Department of Psychology, Harvard University, Cambridge, MA 02138.
Proc Natl Acad Sci U S A. 2013 Nov 12;110(46):18728-33. doi: 10.1073/pnas.1312322110. Epub 2013 Oct 28.
Do infants learn to interpret others' actions through their own experience producing goal-directed action, or does some knowledge of others' actions precede first-person experience? Several studies report that motor experience enhances action understanding, but the nature of this effect is not well understood. The present research investigates what is learned during early motoric production, and it tests whether knowledge of goal-directed actions, including an assumption that actors maximize efficiency given environmental constraints, exists before experience producing such actions. Three-month-old infants (who cannot yet effectively reach for and grasp objects) were given novel experience retrieving objects that rested on a surface with no barriers. They were then shown an actor reaching for an object over a barrier and tested for sensitivity to the efficiency of the action. These infants showed heightened attention when the agent reached inefficiently for a goal object; in contrast, infants who lacked successful reaching experience did not differentiate between direct and indirect reaches. Given that the infants could reach directly for objects during training and were given no opportunity to update their actions based on environmental constraints, the training experience itself is unlikely to have provided a basis for learning about action efficiency. We suggest that infants apply a general assumption of efficient action as soon as they have sufficient information (possibly derived from their own action experience) to identify an agent's goal in a given instance.

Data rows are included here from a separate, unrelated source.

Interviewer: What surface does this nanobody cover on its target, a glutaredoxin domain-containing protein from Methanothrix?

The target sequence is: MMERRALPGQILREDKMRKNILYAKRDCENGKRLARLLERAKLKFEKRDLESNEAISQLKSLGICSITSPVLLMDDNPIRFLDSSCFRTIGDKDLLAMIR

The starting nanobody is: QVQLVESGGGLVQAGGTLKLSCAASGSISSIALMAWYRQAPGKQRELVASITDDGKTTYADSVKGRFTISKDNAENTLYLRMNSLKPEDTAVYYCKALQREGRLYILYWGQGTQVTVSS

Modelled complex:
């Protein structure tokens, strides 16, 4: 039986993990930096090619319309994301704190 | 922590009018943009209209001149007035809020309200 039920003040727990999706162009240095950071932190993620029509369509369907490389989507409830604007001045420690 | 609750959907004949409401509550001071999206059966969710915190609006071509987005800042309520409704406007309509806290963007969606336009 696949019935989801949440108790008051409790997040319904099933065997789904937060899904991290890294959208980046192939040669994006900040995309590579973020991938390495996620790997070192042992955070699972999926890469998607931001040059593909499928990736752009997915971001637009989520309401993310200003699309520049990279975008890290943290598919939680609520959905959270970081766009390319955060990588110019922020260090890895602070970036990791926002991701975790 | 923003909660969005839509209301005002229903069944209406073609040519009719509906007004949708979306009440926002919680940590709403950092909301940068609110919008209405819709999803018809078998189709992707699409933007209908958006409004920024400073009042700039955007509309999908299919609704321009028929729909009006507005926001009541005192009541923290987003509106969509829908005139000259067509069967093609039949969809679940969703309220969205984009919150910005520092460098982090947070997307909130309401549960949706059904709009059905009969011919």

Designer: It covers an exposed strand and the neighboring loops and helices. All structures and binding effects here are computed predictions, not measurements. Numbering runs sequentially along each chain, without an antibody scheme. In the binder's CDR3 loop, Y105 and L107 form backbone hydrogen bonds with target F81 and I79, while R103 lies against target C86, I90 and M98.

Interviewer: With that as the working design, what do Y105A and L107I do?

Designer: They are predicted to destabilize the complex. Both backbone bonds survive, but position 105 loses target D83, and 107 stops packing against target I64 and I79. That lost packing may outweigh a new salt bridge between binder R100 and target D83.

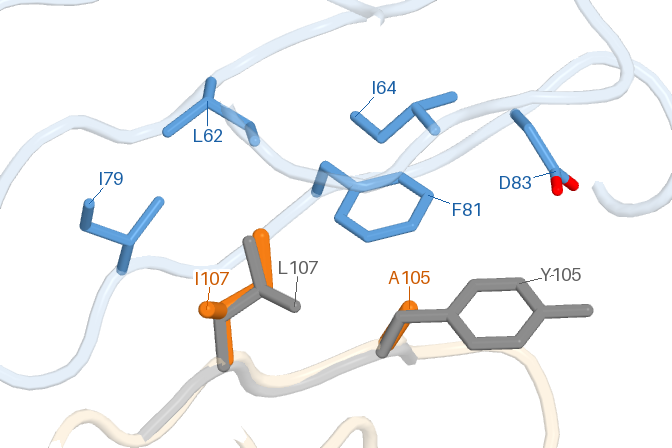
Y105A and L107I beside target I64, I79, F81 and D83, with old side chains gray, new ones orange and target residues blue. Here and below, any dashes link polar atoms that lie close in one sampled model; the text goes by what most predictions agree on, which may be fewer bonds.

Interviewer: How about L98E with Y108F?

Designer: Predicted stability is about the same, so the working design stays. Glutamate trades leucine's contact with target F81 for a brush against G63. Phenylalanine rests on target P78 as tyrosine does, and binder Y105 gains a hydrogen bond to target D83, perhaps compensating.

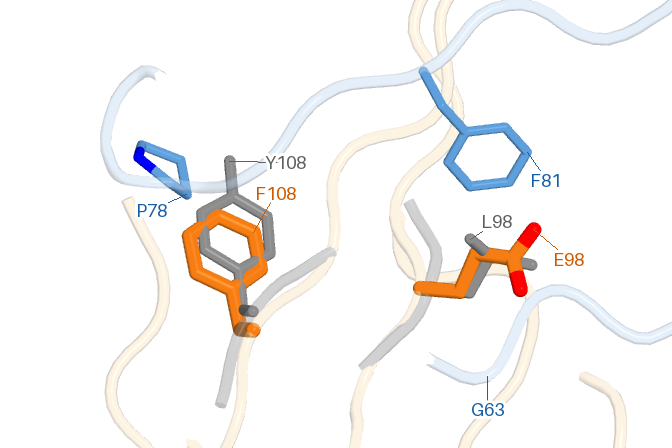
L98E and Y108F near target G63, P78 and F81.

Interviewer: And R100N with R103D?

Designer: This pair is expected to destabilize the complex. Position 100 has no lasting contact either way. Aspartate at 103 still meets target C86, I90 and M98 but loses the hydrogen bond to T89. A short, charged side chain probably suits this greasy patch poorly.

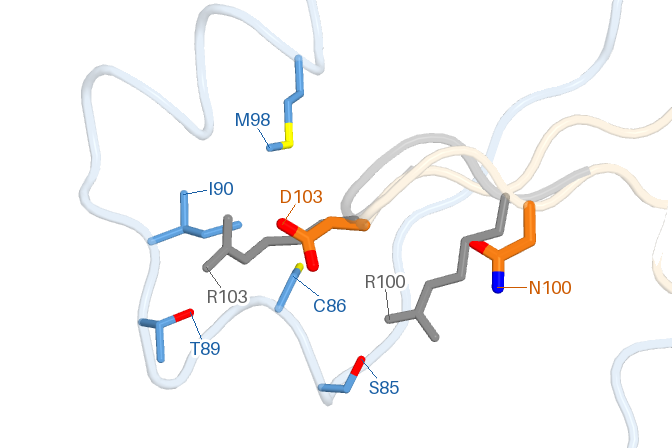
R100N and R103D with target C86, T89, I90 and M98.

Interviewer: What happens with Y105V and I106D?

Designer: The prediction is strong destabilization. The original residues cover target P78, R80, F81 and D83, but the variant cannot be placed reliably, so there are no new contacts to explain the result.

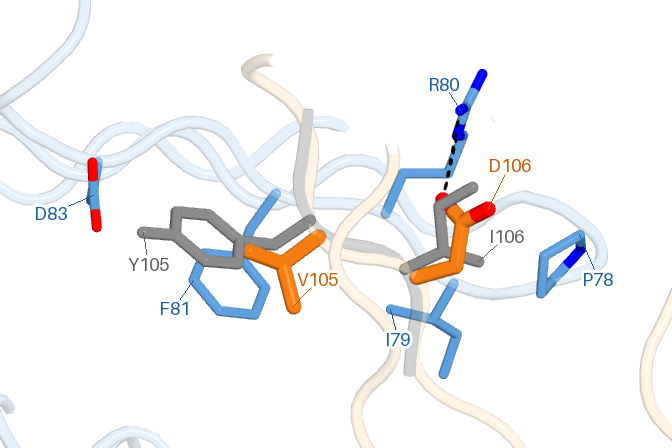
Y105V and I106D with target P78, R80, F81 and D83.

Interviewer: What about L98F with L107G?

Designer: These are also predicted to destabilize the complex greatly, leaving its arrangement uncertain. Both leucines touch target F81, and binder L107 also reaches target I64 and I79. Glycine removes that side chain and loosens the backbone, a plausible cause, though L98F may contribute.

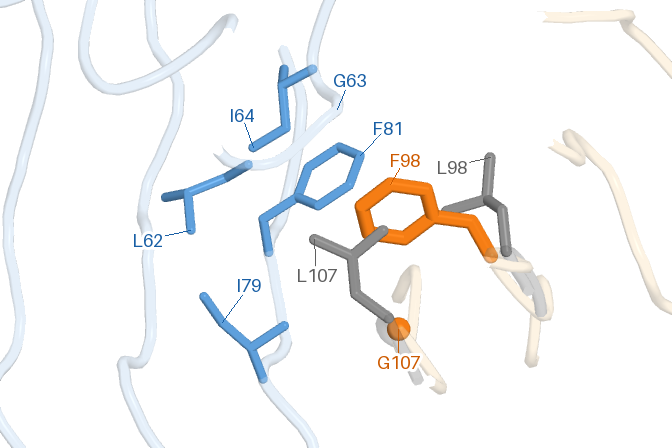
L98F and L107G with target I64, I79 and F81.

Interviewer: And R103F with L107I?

婴儿是通过自己产生目标导向动作的经验来理解他人动作,还是通过对他人动作的某些了解先于第一人称经验来理解他人动作?有几项研究报告称,运动经验可以增强对动作的理解,但这种影响的性质还不太清楚。本研究调查了在早期运动产生过程中学习了什么,并测试了在产生此类动作之前,是否存在对目标导向动作的了解,包括一种假设,即演员在给定的环境限制下最大限度地提高效率。研究人员给 3 个月大的婴儿(他们还不能有效地伸手去抓物体)提供了一种新的经验,让他们取回放在无障碍物表面上的物体。然后,研究人员向他们展示了一个演员越过障碍物去拿一个物体的动作,并测试了他们对动作效率的敏感性。当代理人以低效的方式去拿目标物体时,这些婴儿会更加关注;相比之下,缺乏成功伸手经验的婴儿不会区分直接和间接伸手。由于婴儿在训练期间可以直接伸手去拿物体,并且没有机会根据环境限制更新他们的动作,因此训练经验本身不太可能为了解动作效率提供基础。我们认为,一旦婴儿有足够的信息(可能来自自己的动作经验)来确定给定情况下代理人的目标,他们就会应用一种有效的动作的一般假设。